## Your assignment
Give the lines below again exactly, starting with the line that holds "Interviewer: The target" and going on through the line that holds "This is the".

::: Exercise materials :::

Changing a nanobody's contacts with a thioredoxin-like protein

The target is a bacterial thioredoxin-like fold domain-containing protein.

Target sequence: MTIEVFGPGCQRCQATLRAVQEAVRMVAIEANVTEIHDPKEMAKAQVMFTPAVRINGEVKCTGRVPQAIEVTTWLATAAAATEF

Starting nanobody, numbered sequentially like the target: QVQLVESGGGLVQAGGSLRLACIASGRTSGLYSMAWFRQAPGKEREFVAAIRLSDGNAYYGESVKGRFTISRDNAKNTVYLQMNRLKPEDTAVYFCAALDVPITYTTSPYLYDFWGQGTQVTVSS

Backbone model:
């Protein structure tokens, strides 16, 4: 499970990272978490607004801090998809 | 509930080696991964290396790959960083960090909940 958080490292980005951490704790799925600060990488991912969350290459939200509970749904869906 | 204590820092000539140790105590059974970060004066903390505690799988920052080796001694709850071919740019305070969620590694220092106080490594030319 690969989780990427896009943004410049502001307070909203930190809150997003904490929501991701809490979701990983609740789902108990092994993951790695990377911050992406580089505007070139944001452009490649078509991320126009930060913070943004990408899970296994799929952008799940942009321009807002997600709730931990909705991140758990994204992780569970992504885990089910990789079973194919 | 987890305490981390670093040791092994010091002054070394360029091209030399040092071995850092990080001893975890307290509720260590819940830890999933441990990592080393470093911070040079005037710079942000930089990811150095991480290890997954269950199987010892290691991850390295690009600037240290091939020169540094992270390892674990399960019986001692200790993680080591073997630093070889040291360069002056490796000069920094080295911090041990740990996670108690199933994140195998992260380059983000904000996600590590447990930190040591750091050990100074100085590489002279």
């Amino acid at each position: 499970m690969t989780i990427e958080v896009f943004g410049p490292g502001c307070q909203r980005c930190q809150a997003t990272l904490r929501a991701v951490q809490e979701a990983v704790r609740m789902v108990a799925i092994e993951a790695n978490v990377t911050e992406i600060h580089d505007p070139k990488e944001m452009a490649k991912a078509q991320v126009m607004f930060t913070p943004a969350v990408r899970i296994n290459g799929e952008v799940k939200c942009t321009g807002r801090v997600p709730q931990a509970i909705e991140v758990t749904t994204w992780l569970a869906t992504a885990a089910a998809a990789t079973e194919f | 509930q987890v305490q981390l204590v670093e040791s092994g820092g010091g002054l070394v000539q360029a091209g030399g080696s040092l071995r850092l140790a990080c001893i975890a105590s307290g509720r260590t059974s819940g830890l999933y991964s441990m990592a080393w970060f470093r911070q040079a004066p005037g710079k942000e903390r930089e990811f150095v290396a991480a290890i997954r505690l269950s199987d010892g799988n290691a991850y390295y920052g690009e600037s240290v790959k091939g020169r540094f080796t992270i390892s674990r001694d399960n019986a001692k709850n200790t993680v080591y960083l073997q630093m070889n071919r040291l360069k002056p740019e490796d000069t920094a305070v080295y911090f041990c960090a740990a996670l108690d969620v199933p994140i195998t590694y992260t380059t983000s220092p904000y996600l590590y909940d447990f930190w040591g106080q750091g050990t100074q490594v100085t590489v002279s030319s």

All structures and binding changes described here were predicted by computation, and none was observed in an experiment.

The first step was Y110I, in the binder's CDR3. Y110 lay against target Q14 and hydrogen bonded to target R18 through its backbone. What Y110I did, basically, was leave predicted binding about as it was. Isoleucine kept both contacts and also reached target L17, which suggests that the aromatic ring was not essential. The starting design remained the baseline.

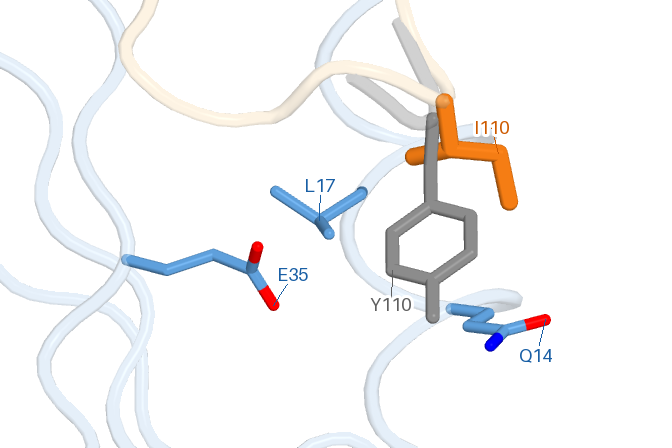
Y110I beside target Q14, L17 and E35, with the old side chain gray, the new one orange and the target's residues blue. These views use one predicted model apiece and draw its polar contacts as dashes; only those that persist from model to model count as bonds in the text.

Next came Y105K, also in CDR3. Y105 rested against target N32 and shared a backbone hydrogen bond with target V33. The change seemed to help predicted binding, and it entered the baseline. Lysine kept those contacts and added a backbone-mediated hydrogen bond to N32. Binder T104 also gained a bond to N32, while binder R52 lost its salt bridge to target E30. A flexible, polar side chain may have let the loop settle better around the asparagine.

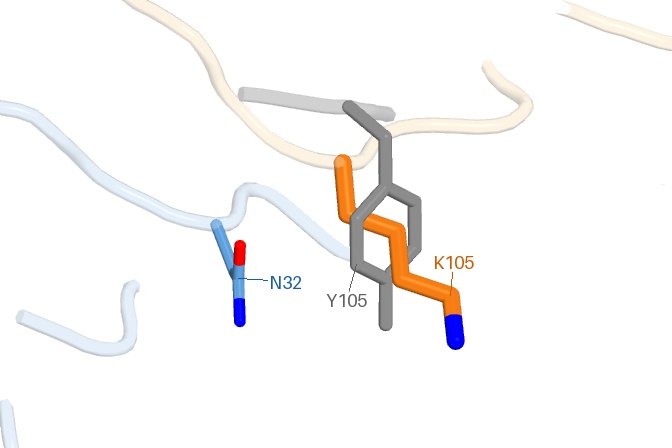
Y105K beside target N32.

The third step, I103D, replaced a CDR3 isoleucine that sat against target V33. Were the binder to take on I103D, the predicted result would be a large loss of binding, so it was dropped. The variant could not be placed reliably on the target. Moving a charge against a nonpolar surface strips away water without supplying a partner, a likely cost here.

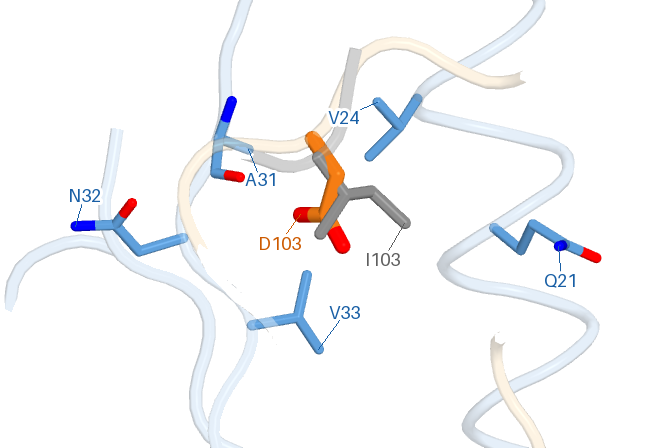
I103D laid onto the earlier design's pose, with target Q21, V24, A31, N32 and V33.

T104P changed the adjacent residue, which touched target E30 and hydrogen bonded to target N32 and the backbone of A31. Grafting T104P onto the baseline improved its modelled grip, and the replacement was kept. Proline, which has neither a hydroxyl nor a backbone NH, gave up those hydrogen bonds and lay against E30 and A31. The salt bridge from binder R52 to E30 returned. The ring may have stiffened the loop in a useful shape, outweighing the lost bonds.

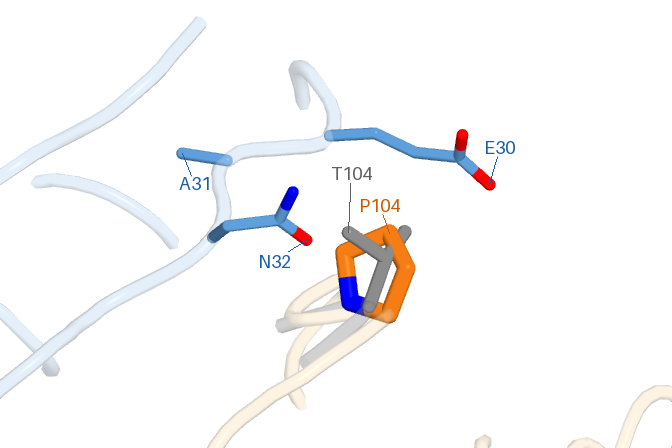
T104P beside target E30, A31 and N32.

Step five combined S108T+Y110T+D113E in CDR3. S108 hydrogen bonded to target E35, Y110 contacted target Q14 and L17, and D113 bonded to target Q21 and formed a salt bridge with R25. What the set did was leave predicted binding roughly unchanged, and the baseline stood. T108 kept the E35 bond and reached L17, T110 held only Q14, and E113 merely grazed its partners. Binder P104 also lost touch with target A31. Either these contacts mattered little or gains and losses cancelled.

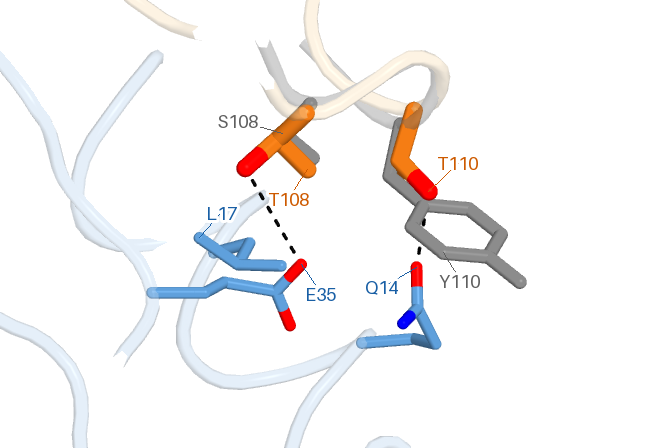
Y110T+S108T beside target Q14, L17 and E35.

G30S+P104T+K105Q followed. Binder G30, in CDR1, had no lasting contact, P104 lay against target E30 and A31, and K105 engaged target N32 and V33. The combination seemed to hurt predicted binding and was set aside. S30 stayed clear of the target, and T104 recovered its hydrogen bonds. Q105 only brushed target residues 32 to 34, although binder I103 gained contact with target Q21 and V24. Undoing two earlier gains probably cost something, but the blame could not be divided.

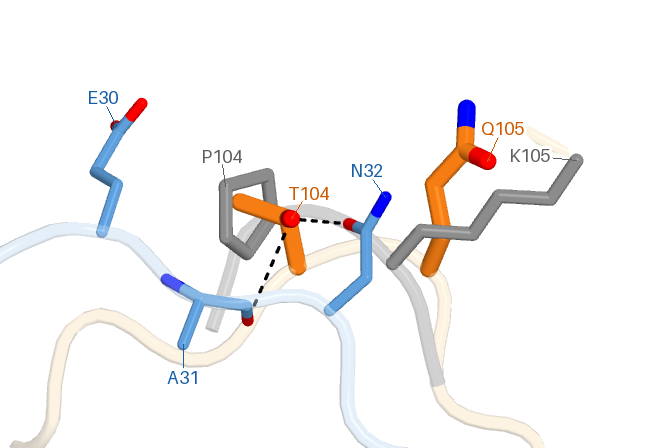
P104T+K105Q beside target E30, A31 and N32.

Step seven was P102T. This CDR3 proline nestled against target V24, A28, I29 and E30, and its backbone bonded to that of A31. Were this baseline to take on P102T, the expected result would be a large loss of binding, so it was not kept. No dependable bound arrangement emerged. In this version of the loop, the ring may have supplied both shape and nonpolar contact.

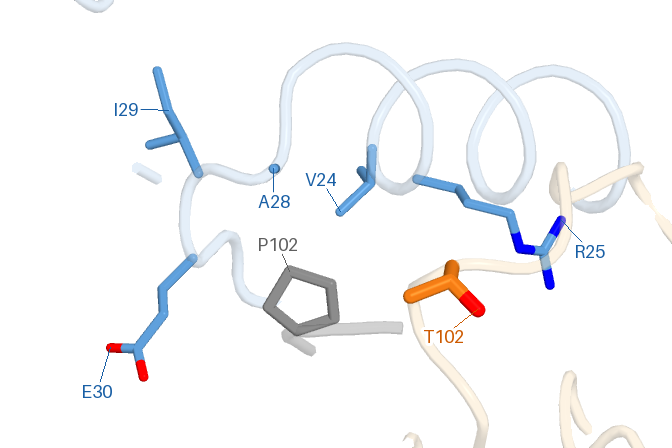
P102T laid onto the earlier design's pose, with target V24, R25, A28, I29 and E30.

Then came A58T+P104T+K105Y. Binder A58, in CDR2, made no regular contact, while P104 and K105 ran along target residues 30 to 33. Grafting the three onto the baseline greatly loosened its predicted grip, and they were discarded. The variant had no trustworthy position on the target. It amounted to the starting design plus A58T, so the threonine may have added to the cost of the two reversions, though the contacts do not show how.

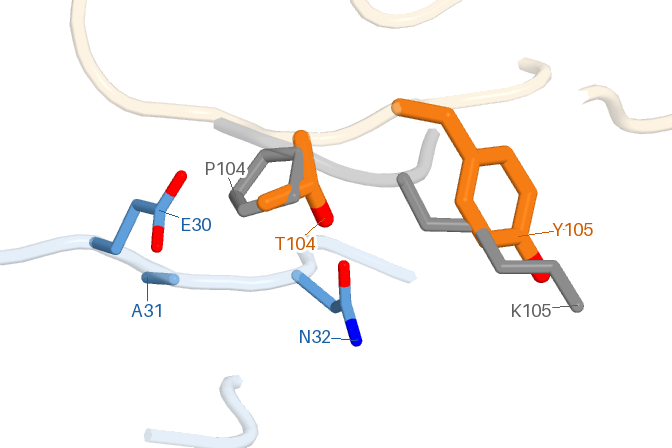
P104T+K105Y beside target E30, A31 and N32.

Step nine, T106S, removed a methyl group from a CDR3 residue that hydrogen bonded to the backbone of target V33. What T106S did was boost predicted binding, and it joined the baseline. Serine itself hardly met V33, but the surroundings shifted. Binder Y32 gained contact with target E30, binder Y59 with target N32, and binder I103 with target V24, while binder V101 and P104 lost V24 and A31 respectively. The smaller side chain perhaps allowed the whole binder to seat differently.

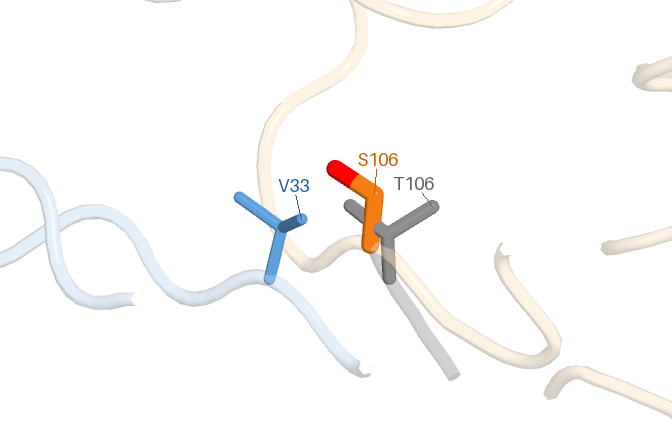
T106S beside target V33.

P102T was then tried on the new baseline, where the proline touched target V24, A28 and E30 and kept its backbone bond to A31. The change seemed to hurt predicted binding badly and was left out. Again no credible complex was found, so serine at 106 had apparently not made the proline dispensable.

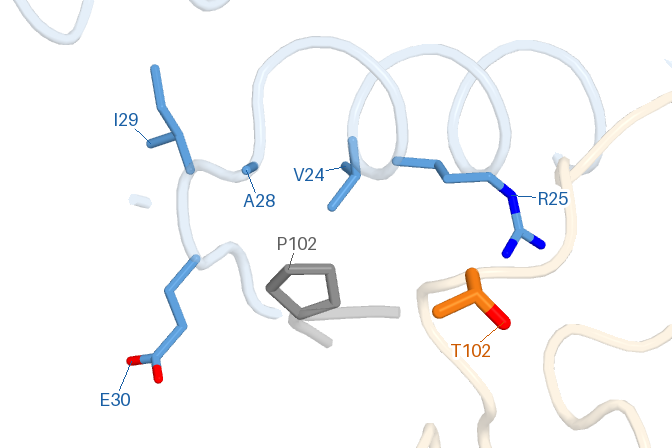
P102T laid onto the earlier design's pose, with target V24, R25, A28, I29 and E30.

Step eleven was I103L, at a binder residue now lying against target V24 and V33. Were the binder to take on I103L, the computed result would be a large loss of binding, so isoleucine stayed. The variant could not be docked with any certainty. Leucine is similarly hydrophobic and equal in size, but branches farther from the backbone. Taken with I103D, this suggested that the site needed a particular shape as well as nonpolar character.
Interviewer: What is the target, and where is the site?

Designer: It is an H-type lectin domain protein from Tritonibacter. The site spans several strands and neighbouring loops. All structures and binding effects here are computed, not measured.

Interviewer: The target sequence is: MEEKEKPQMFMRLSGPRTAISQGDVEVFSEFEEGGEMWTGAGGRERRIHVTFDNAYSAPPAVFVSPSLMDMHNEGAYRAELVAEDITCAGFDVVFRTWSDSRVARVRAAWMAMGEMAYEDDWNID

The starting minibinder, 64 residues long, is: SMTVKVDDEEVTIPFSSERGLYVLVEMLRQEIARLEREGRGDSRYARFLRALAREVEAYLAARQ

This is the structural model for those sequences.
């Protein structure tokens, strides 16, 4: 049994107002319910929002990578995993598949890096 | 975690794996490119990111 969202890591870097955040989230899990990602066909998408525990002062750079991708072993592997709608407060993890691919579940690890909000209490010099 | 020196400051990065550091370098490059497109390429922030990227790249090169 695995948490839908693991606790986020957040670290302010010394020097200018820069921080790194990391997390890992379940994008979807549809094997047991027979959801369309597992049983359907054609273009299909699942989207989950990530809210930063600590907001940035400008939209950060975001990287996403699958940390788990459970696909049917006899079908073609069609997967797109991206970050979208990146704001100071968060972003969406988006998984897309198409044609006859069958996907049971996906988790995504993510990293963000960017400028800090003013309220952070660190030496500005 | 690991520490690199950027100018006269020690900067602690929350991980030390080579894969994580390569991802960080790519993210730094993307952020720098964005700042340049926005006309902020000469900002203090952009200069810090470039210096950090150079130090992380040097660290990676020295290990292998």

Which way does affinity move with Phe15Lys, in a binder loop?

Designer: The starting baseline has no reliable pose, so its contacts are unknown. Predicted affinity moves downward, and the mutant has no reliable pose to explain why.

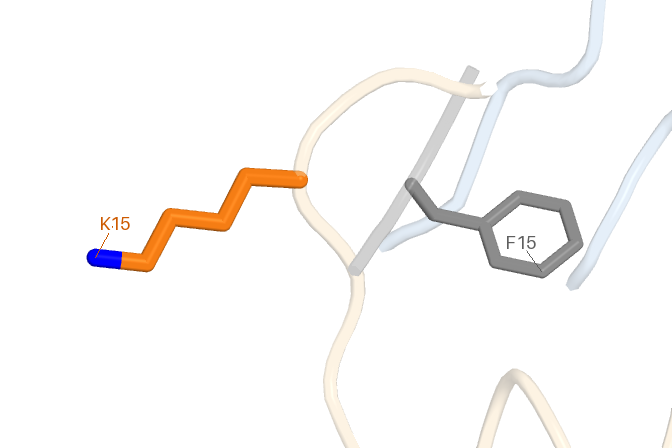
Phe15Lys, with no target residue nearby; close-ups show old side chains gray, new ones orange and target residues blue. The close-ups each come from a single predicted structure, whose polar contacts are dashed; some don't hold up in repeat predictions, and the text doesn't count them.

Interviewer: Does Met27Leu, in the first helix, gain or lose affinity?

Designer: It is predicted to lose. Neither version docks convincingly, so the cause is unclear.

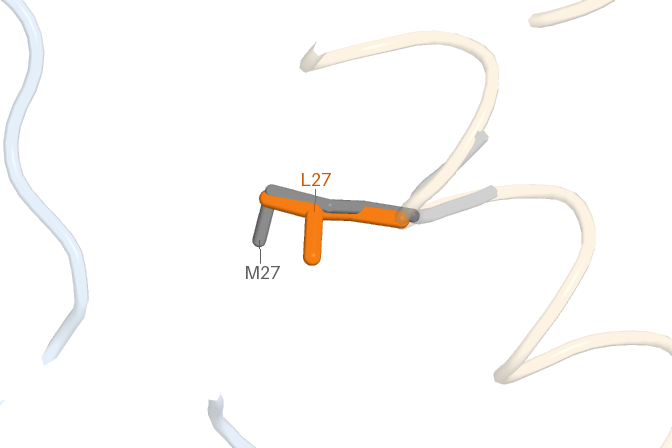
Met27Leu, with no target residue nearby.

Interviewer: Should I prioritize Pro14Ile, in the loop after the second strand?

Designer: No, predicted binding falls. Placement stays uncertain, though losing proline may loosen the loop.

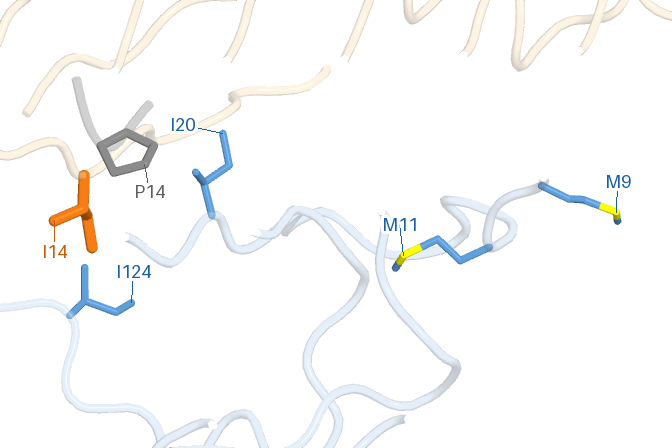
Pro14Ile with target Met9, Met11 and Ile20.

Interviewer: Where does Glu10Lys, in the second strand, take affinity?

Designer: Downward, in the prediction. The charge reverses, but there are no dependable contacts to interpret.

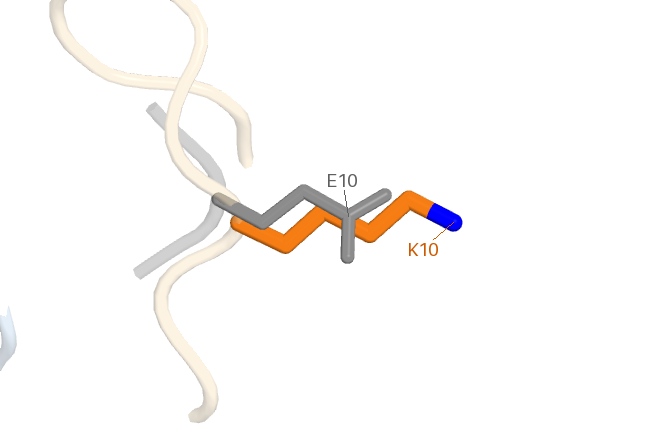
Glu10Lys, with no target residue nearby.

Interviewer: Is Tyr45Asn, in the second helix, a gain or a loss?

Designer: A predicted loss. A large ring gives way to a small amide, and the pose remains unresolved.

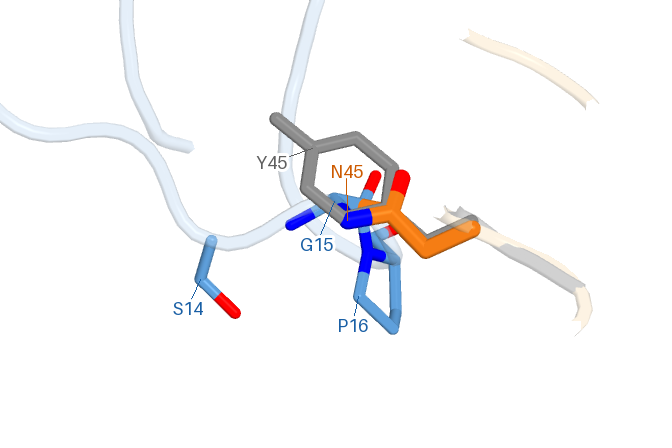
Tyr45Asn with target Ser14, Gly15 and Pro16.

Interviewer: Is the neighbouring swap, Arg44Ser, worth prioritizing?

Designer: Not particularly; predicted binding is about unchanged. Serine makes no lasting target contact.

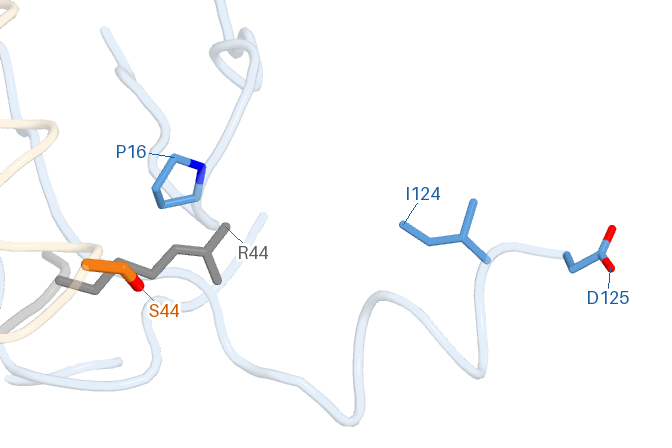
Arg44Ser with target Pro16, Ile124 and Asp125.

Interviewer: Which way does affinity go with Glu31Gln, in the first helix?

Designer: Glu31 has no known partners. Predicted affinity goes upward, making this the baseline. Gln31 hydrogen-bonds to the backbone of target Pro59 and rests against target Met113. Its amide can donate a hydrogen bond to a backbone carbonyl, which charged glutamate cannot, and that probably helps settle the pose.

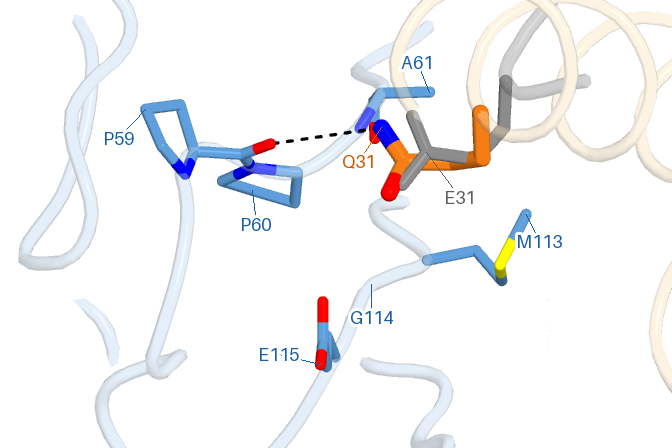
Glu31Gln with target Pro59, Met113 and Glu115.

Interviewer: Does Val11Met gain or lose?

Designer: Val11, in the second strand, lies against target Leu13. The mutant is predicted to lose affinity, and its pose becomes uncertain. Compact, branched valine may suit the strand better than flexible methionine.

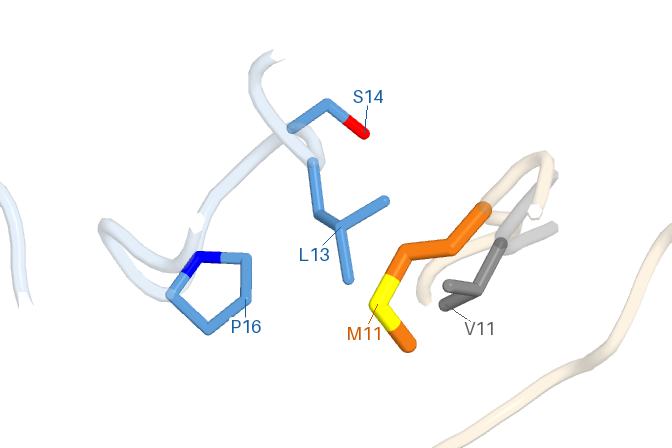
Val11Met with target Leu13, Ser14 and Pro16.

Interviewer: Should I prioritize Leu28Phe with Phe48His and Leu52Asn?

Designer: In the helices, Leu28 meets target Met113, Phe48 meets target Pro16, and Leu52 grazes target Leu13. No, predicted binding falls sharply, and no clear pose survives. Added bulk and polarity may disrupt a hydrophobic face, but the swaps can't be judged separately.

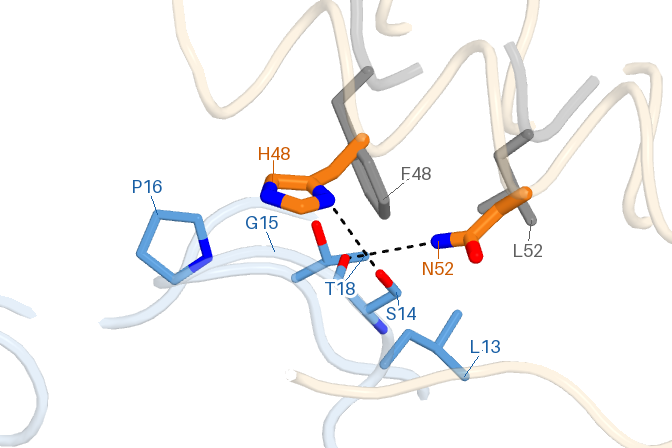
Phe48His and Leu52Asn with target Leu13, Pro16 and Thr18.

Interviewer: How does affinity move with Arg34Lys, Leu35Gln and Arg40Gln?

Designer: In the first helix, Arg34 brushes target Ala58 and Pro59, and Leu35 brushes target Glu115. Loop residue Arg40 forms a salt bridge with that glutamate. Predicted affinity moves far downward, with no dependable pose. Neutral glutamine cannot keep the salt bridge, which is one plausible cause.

:::

## The completed task
Interviewer: The target sequence is: MEEKEKPQMFMRLSGPRTAISQGDVEVFSEFEEGGEMWTGAGGRERRIHVTFDNAYSAPPAVFVSPSLMDMHNEGAYRAELVAEDITCAGFDVVFRTWSDSRVARVRAAWMAMGEMAYEDDWNID

The starting minibinder, 64 residues long, is: SMTVKVDDEEVTIPFSSERGLYVLVEMLRQEIARLEREGRGDSRYARFLRALAREVEAYLAARQ

This is the structural model for those sequences.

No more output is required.